> _Problem details_
From the entries below, output the line with "structure tokens, strides" and each following line up to and including the line with "## Step 1: Tyr103Trp + Thr104Val", exactly as written.

> _Data provided_
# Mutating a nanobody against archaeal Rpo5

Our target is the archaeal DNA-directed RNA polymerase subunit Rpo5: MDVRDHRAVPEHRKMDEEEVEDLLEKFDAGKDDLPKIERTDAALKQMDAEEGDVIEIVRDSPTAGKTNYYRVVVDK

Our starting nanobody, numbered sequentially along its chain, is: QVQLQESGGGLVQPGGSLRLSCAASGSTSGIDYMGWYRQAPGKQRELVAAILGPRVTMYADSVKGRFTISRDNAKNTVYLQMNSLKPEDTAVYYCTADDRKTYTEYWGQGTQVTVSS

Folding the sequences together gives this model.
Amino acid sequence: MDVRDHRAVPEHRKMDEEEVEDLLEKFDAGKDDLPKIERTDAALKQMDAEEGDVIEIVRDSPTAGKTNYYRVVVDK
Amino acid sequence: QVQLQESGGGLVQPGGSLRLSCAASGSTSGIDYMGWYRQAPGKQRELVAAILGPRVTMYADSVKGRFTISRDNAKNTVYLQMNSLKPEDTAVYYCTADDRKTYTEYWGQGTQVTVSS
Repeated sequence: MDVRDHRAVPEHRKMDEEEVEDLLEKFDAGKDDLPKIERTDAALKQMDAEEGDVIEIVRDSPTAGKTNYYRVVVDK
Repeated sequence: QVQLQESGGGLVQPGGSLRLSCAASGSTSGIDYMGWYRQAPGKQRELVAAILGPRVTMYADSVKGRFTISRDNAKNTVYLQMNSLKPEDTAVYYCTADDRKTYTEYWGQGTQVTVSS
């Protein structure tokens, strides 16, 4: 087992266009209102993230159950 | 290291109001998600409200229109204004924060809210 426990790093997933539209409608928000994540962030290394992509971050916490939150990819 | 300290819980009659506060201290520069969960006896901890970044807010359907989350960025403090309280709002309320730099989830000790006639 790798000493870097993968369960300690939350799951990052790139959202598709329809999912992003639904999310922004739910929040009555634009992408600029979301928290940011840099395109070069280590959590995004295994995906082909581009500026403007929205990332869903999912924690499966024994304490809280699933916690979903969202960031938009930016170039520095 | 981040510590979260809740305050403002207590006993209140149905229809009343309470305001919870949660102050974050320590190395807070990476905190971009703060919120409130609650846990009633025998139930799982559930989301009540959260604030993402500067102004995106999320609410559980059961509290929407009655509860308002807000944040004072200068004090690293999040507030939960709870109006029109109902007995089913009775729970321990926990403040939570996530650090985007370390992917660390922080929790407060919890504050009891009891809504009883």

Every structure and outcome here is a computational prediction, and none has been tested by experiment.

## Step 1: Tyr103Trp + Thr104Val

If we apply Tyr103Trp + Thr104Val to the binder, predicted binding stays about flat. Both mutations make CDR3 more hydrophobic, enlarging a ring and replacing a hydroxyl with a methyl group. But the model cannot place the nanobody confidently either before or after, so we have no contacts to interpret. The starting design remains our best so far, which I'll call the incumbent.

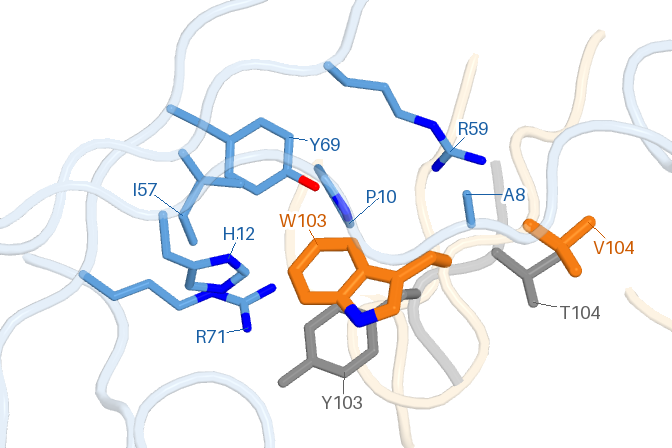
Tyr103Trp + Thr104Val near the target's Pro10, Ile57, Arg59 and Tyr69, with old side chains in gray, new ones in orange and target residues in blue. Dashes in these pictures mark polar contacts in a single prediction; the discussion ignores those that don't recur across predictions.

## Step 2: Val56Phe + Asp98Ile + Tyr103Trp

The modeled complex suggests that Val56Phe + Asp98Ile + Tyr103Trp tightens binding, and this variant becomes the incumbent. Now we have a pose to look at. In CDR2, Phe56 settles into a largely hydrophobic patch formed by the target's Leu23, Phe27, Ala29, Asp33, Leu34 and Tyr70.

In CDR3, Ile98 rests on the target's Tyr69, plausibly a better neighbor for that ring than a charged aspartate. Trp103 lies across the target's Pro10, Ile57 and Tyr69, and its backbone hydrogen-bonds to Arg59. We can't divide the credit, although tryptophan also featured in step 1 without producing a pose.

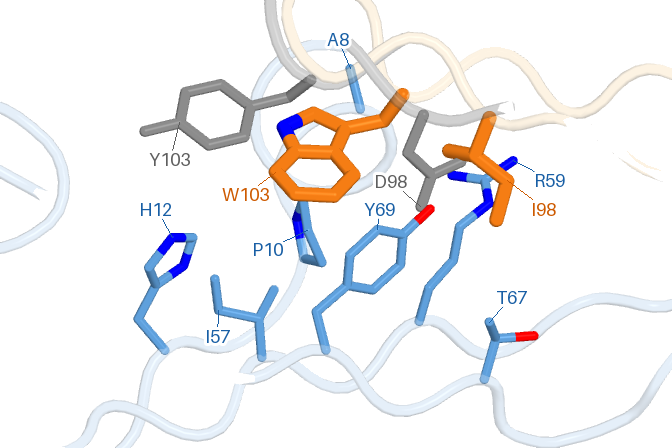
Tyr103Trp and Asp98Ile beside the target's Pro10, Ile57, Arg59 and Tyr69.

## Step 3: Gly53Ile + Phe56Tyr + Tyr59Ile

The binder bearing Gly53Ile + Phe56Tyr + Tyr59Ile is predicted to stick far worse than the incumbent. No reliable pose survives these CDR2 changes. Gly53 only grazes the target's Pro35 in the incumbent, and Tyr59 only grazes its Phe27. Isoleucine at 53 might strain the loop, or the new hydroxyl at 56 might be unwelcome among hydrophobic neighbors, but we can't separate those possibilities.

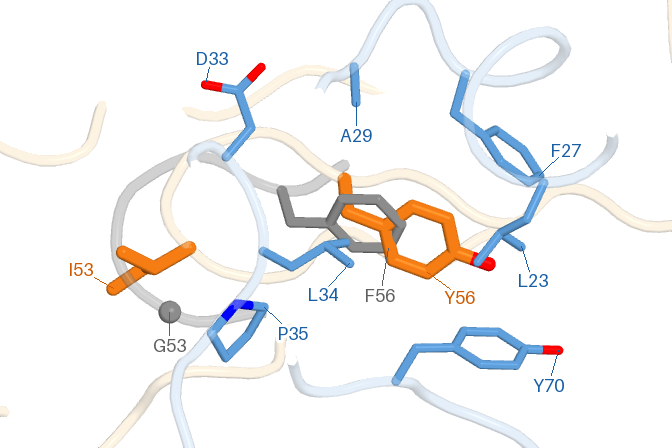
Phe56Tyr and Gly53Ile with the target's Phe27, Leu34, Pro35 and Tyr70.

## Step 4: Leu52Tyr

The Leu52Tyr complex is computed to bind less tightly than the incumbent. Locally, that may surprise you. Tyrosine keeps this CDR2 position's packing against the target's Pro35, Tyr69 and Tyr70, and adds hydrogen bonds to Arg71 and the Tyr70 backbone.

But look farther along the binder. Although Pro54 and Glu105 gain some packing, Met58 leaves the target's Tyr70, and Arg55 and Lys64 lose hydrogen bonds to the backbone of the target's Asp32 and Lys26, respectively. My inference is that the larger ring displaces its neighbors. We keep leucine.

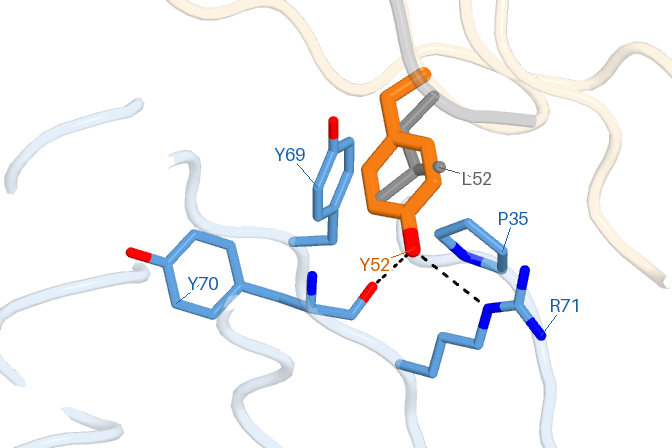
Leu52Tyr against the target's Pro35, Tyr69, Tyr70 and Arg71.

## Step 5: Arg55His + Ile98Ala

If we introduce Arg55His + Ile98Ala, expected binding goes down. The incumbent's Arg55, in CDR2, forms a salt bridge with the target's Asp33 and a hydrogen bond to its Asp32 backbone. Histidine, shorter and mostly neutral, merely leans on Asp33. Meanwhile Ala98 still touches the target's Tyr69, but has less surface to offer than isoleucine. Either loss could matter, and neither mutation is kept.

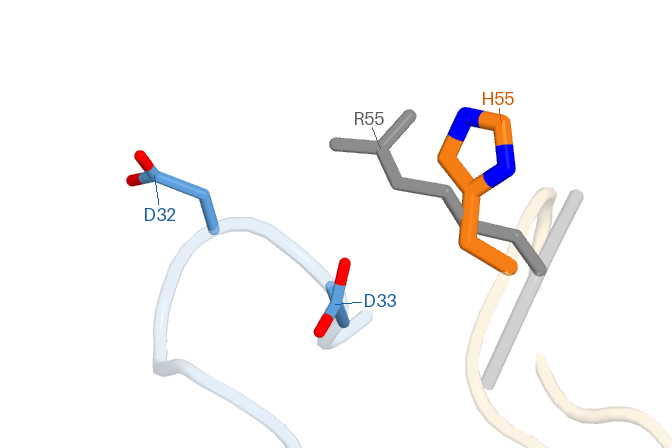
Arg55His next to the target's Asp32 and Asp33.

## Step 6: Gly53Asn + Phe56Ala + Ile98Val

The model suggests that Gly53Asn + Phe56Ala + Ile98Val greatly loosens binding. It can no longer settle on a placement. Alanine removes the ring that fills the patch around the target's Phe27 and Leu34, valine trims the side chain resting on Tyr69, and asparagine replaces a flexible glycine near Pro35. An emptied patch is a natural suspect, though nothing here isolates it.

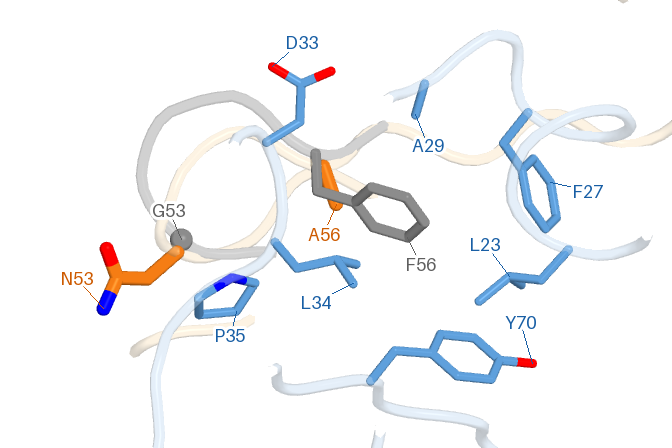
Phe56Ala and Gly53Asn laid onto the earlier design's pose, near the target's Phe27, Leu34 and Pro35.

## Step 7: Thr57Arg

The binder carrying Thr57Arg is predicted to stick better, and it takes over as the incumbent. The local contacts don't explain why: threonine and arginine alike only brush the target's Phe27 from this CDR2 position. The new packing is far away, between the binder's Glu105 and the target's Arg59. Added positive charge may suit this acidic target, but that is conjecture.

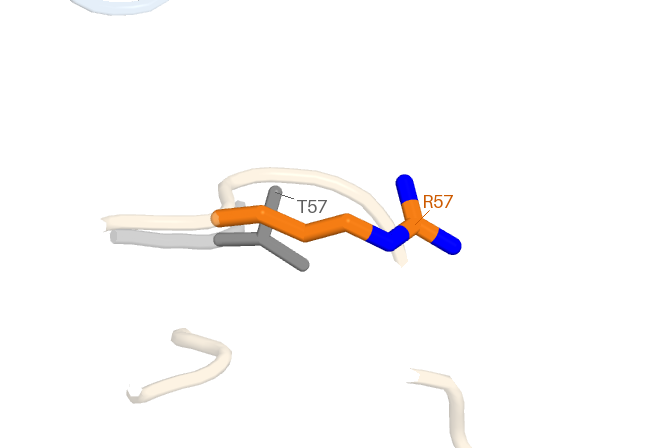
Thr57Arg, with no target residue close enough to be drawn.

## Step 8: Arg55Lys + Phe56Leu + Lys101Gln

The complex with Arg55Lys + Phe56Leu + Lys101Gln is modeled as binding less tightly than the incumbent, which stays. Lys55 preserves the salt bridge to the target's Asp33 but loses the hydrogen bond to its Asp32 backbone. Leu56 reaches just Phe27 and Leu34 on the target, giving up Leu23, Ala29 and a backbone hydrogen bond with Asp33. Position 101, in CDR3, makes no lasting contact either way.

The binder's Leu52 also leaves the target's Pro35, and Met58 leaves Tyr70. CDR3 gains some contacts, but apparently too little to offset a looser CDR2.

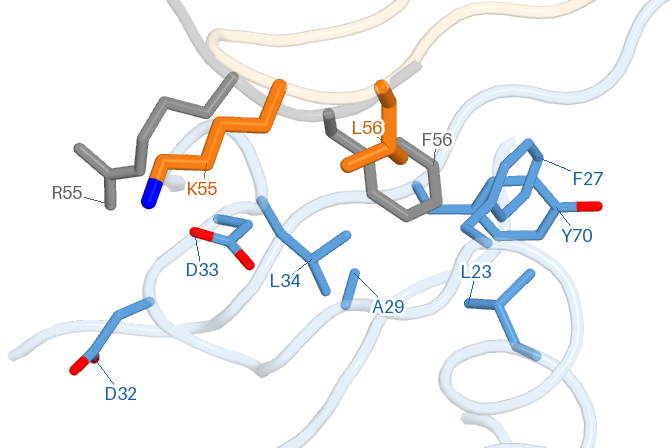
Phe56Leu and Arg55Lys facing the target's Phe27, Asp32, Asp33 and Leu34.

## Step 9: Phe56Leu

> _Solution_
């Protein structure tokens, strides 16, 4: 087992266009209102993230159950 | 290291109001998600409200229109204004924060809210 426990790093997933539209409608928000994540962030290394992509971050916490939150990819 | 300290819980009659506060201290520069969960006896901890970044807010359907989350960025403090309280709002309320730099989830000790006639 790798000493870097993968369960300690939350799951990052790139959202598709329809999912992003639904999310922004739910929040009555634009992408600029979301928290940011840099395109070069280590959590995004295994995906082909581009500026403007929205990332869903999912924690499966024994304490809280699933916690979903969202960031938009930016170039520095 | 981040510590979260809740305050403002207590006993209140149905229809009343309470305001919870949660102050974050320590190395807070990476905190971009703060919120409130609650846990009633025998139930799982559930989301009540959260604030993402500067102004995106999320609410559980059961509290929407009655509860308002807000944040004072200068004090690293999040507030939960709870109006029109109902007995089913009775729970321990926990403040939570996530650090985007370390992917660390922080929790407060919890504050009891009891809504009883």

Every structure and outcome here is a computational prediction, and none has been tested by experiment.

## Step 1: Tyr103Trp + Thr104Val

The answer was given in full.